As the post says hands up all those who sink or get suck on non hardstandings, normally when this topic appears i recommend bread trays (which you have to pinch)oops borrow. Well today i've found the perfect solution
I work next to a plumbers merchants & on the top of their rubbish pile was a PLASTIC pallet roughly 3ftx4ftx2in honeycombed with 3in squares, these they say are a chuck away item, i've just cut mine up width wise & it's made 2 pads 24 x 32 x 2inch thick
Took me 30mins to cut up & to remove the stumpy legs, so keep your eyes open remember this is rubbish that will save you a lot of strife
I use the cheap plastic door mats, the ones that look like grass, worked OK so far.
Park with front drive wheels on one each then two more to use as door mats front and back (garage door) and then use those when required, once going you can then usually keep going.
We were down at Escot Park,in Devon (for Beautiful Days Festival) and the car parks and campervan fields were an absolute mud bath(..a real buried to the axel job!)...
There were ex-mod,Landy 101s and Bedford 4x4 trucks,needing to dragged out by tractors..and yet some folk were STILL tattin' about with those ribbed,yellow mat things!
use the milenco mud mats - much better than those yellow things, these are made from rubber and actually have a bite on them to get you moving - we never pitch without them, even in summer (remember that do we?)
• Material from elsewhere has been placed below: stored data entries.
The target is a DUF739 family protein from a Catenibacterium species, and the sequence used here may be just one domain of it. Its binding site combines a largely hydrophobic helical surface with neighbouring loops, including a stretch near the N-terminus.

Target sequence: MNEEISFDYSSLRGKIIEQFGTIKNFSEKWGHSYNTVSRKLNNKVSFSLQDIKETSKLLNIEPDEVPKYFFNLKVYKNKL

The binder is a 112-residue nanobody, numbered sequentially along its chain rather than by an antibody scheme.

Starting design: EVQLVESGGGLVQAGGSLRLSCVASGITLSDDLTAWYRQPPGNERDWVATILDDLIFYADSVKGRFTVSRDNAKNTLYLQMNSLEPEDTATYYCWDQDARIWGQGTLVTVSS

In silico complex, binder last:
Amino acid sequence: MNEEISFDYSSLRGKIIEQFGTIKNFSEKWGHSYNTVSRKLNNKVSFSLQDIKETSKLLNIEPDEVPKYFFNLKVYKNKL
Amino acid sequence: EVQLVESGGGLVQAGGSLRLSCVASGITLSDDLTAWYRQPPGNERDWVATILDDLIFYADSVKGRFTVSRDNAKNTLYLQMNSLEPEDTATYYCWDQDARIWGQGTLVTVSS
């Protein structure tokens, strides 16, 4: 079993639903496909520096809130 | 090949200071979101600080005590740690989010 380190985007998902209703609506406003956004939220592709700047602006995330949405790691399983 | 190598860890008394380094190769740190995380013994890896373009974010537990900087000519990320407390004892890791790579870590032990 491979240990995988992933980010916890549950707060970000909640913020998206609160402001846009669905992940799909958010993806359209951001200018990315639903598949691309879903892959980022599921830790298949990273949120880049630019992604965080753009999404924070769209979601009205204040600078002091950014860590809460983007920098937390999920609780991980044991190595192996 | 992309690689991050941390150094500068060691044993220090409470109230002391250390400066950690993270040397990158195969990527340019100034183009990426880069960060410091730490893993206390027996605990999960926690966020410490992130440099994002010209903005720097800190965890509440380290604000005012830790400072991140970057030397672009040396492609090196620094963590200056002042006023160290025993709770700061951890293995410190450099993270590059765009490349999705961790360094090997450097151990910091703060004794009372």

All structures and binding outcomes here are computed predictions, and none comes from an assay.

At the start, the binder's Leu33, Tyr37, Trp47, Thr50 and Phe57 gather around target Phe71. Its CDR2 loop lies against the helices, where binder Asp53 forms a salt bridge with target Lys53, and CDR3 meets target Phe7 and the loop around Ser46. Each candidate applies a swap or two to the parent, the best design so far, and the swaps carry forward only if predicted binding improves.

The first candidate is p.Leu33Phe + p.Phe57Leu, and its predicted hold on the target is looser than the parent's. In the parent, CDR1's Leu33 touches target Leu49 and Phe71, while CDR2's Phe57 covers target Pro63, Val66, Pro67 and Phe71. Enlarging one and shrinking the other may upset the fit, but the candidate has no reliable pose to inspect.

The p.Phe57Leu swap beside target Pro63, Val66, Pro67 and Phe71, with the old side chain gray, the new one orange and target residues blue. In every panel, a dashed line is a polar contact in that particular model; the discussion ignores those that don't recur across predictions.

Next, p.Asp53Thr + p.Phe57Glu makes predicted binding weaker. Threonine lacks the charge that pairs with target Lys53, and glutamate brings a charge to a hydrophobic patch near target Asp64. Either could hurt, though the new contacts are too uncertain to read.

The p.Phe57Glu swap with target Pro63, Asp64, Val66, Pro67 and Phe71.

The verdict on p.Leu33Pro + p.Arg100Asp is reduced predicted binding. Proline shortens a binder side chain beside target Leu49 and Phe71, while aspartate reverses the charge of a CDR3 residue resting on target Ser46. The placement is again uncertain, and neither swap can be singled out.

and yet some folk were STILL tattin' about with those ribbed,yellow mat things!
The yellow mat things are Satan's toilet paper. People buy them thinking that they are going to work - they don't. You would think that by now there had been enough bad reports on them on UKCS and other similar websites that no-one bought them any more
Brill tip about the plastic pallets. I've used bread trays for years and they can be a bit too flexible at times.
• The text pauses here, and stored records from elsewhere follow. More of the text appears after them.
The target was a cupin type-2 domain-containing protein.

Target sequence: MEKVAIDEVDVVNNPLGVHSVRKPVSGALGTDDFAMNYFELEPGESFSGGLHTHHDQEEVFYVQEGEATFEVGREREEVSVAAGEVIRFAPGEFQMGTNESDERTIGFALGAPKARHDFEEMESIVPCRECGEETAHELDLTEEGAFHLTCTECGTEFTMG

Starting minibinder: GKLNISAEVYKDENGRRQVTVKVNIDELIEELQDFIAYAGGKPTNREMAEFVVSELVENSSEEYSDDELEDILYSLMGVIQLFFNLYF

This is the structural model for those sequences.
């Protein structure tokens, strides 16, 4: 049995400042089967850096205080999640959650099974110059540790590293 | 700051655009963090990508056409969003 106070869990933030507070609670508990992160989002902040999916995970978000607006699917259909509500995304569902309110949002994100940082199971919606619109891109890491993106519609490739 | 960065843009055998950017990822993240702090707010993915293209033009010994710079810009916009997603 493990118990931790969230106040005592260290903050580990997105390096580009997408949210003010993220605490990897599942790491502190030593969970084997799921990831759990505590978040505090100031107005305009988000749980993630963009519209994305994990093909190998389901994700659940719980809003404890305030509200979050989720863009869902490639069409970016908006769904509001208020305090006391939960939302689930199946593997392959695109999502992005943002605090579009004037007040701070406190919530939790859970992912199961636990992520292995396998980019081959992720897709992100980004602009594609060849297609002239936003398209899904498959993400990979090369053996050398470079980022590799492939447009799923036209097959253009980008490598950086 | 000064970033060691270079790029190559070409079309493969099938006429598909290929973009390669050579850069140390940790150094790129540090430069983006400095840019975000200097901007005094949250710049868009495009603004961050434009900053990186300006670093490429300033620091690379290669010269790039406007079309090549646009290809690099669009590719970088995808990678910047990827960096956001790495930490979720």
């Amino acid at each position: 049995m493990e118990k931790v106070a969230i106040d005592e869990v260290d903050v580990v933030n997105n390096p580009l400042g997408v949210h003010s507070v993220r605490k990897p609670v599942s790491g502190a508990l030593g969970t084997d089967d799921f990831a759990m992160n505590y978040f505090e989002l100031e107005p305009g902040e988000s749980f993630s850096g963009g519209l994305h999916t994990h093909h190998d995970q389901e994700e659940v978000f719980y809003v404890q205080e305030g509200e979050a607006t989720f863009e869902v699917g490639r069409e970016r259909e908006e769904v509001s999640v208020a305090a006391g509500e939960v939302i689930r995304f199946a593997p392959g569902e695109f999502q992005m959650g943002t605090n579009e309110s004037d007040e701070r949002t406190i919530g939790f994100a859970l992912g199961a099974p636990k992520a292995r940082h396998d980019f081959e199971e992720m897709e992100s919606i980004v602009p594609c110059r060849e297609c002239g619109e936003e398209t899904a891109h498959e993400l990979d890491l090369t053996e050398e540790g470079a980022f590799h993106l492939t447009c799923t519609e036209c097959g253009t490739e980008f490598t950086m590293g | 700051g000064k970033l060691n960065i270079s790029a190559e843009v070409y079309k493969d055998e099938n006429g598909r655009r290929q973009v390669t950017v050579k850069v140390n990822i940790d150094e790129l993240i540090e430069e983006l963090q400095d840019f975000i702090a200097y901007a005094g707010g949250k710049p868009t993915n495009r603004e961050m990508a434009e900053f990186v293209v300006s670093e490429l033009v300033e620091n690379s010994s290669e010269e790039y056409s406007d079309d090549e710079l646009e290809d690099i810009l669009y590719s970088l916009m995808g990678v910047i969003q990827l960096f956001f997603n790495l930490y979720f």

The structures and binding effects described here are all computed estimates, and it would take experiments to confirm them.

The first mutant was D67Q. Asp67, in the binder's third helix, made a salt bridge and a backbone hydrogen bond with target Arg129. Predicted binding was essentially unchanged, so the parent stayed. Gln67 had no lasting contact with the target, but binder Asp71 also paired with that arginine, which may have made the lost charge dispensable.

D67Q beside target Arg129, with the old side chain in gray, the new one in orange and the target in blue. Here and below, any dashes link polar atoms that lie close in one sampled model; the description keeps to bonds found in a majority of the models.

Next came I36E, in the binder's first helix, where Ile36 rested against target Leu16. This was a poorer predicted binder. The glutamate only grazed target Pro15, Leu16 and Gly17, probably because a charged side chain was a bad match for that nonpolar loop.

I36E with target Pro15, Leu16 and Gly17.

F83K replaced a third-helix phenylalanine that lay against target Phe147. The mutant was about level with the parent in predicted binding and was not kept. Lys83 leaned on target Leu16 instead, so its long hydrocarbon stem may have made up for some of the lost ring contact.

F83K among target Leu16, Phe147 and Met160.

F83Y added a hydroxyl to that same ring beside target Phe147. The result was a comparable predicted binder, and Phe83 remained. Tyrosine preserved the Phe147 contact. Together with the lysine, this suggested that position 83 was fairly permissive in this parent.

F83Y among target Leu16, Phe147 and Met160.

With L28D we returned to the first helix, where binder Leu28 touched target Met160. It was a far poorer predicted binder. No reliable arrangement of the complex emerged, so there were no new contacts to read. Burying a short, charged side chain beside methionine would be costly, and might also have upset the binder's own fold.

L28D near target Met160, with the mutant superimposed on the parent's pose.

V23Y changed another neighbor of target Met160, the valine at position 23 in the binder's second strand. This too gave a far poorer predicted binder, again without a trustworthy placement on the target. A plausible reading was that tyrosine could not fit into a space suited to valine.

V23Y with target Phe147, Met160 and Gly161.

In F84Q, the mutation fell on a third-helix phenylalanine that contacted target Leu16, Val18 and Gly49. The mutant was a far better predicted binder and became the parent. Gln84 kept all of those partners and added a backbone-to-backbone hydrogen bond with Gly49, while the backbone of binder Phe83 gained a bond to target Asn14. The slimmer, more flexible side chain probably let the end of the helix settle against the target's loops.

When all else fails, including asking the warden with his four wheel drive tractor, or owner with his ancient Land Rover, as we did once on a CL, (I am not going to put 2 tonnes of Sedona with only front wheel drive into a muddy field), it can always come back to sheer brute force and ignorance. Alternately chock the back of the wheels and 'walk' the unit out by pulling the towbar first to one side and then the other. Not pretty. Not fast. But works, well did on the Pennine when we got stuck in a field.